Find the line with "Numbering each chain" in the records below. Copy it and every line after it, up to and including the line with "Designer: On target".
═════ GIVEN RECORDS
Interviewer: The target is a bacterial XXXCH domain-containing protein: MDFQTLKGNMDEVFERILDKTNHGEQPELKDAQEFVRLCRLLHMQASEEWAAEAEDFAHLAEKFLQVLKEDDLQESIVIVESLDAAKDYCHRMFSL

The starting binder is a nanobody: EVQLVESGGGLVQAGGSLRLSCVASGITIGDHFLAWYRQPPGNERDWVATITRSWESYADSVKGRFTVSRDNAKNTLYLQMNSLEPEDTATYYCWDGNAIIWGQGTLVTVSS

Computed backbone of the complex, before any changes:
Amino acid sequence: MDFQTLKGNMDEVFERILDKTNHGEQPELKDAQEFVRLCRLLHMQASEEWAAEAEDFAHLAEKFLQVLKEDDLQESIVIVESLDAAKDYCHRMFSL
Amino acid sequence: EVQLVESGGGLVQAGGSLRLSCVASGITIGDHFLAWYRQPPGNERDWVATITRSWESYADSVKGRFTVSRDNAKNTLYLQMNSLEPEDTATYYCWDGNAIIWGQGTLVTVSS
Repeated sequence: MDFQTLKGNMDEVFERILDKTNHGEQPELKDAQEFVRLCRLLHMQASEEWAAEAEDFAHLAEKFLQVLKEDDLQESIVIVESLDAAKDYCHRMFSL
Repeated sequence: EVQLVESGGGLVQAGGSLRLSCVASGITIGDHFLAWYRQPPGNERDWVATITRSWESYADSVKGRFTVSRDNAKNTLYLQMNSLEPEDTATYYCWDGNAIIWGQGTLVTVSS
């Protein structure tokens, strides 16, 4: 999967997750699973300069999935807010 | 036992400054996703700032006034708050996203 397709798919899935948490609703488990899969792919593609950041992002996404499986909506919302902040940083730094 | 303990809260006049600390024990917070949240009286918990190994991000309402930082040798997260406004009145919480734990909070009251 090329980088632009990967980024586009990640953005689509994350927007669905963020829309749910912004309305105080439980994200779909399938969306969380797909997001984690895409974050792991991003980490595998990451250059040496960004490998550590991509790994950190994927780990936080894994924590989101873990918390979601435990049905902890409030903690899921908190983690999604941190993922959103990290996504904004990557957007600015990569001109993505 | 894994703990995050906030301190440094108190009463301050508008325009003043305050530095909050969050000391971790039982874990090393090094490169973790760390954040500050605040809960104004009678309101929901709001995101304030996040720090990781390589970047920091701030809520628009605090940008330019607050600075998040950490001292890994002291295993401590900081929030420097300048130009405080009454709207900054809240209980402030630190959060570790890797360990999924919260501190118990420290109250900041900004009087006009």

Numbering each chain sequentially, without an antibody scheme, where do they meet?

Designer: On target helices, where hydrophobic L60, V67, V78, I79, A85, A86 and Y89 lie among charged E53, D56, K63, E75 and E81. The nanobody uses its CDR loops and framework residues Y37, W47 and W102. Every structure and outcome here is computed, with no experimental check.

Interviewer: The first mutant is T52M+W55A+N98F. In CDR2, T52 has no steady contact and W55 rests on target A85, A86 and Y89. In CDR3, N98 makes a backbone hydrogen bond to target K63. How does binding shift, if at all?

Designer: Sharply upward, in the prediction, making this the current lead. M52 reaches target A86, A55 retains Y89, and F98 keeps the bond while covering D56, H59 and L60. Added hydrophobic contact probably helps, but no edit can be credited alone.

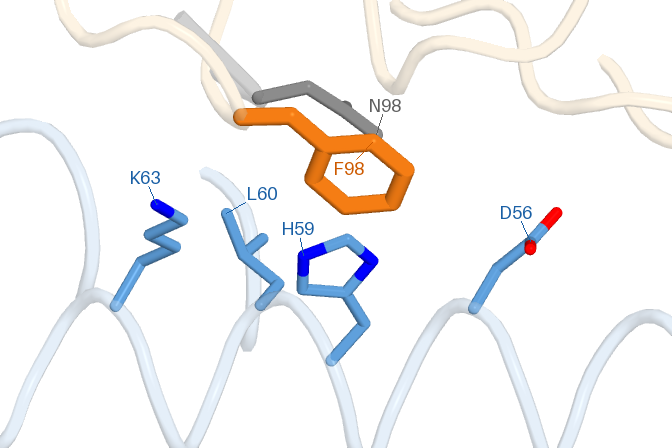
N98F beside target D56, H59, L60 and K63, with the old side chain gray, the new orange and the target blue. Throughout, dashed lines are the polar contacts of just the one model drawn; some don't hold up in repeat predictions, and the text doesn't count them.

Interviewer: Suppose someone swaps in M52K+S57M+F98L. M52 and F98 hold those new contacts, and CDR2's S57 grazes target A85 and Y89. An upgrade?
══════════
■ TASK RESPONSE:
Numbering each chain sequentially, without an antibody scheme, where do they meet?

Designer: On target helices, where hydrophobic L60, V67, V78, I79, A85, A86 and Y89 lie among charged E53, D56, K63, E75 and E81. The nanobody uses its CDR loops and framework residues Y37, W47 and W102. Every structure and outcome here is computed, with no experimental check.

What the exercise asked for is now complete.